WASHINGTON—According to new numbers released Friday, the labor force participation rate in May remained unchanged at 62.3%, representing a decline of 2.9 million workers compared to pre-pandemic rates.
Despite broad availability of job opportunities, millions of Americans are choosing to remain outside the workforce. This unbalanced labor market is weighing on the economy.
Rachel Greszler, Heritage Foundation research fellow in economics, budget, and entitlements, released the following statement Friday:
“The Biden administration’s policies fueling inflation through massive government spending and depressing workforce participation have been most harmful for young workers. Employment among individuals ages 20-24 has declined by 536,000 since the start of the pandemic, making up more than the entirety of the 440,000 total decline in employment.
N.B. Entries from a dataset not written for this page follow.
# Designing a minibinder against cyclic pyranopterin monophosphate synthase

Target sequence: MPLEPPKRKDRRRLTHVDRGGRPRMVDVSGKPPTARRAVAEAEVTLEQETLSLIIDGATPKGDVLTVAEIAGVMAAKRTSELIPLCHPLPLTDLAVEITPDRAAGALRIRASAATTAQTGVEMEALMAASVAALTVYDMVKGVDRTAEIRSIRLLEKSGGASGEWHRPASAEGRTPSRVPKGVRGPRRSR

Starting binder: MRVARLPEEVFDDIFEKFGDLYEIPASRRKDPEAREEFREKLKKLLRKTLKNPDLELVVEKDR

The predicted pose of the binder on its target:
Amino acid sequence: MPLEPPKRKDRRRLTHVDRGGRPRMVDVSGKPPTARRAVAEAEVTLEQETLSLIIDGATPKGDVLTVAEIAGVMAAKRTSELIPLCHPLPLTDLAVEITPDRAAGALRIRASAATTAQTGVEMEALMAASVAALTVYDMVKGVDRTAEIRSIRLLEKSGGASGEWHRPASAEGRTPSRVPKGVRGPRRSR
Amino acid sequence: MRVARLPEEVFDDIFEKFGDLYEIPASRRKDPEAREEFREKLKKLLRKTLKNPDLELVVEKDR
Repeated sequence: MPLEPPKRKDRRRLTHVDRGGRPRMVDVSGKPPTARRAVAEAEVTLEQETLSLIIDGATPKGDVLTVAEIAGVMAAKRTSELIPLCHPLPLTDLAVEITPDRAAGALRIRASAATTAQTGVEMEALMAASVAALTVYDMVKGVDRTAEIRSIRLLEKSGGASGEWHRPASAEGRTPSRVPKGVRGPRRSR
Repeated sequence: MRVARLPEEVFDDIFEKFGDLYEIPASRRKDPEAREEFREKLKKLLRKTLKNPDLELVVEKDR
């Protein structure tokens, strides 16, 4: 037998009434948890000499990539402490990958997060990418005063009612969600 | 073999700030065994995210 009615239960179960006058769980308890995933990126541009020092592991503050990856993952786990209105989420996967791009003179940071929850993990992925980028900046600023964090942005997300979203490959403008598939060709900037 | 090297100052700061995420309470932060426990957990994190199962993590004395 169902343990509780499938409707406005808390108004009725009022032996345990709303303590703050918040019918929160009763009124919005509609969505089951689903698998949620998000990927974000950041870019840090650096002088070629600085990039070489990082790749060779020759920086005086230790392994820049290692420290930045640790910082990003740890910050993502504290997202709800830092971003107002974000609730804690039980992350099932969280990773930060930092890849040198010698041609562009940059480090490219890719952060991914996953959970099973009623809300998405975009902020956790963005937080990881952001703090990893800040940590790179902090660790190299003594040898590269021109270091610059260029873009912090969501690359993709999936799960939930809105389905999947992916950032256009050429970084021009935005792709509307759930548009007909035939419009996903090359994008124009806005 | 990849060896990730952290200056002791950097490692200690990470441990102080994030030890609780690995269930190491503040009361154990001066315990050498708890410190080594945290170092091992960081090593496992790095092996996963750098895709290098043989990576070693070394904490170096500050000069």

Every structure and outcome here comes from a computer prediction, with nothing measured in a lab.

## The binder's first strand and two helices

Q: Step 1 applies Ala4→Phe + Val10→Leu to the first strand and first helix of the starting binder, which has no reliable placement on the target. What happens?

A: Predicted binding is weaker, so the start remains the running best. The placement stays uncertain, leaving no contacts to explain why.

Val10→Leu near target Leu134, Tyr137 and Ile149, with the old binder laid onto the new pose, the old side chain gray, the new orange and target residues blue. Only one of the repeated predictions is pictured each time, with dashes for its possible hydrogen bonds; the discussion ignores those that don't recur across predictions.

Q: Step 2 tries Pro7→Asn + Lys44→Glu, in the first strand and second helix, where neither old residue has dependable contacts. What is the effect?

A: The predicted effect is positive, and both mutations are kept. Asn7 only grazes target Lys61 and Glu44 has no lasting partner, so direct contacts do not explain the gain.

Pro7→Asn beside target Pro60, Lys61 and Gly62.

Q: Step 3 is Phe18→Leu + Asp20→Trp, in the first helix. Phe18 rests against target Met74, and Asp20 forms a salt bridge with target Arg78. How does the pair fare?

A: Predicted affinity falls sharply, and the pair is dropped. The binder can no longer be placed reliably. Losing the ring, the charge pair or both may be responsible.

Instead of launching out into the workplace, hundreds of thousands of young workers are staying on the sidelines.
"Blanket forgiveness of $360 billion worth of student loan debt is just the latest example of the administration’s backwards attempts to address government-created problems. This morally hazardous, regressive, and inflationary plan to cancel the debts of America’s most affluent by making working Americans without college degrees pay for those debts instead will further drive up inflation, crowd out less expensive and more effective education alternatives, and encourage students to take on even more debt in hopes of future ‘forgiveness.’
“If policymakers want to simultaneously ease labor shortages, reduce higher education costs, and improve workers’ skills and readiness for in-demand jobs, they should phase out higher education subsidies that are disadvantaging alternative education, replace failed federal job training programs with employer-driven education, and direct the Department of Labor to revive the flourishing Industry Recognized Apprenticeship Programs that the Biden administration cancelled."
BACKGROUND: Worker shortages are particularly troubling heading into the summer when seasonal employment usually fuels summer travel, entertainment, and activities like camps and community swimming pools.
Employers continue to struggle to find the workers they need. The National Federation of Independent Businesses reported that 51% of employers had job openings they were unable to fill in May, matching a recent 48-year record high. With 11.4 million job openings in April, there were 1.9 jobs available for every unemployed worker.
As employers raise wages to attract workers, those wage gains are translating into even higher price increases. Despite the median wage increasing by $3,300 over the past year, the average worker is $1,800 poorer after inflation has acted as a roughly $5,000 tax.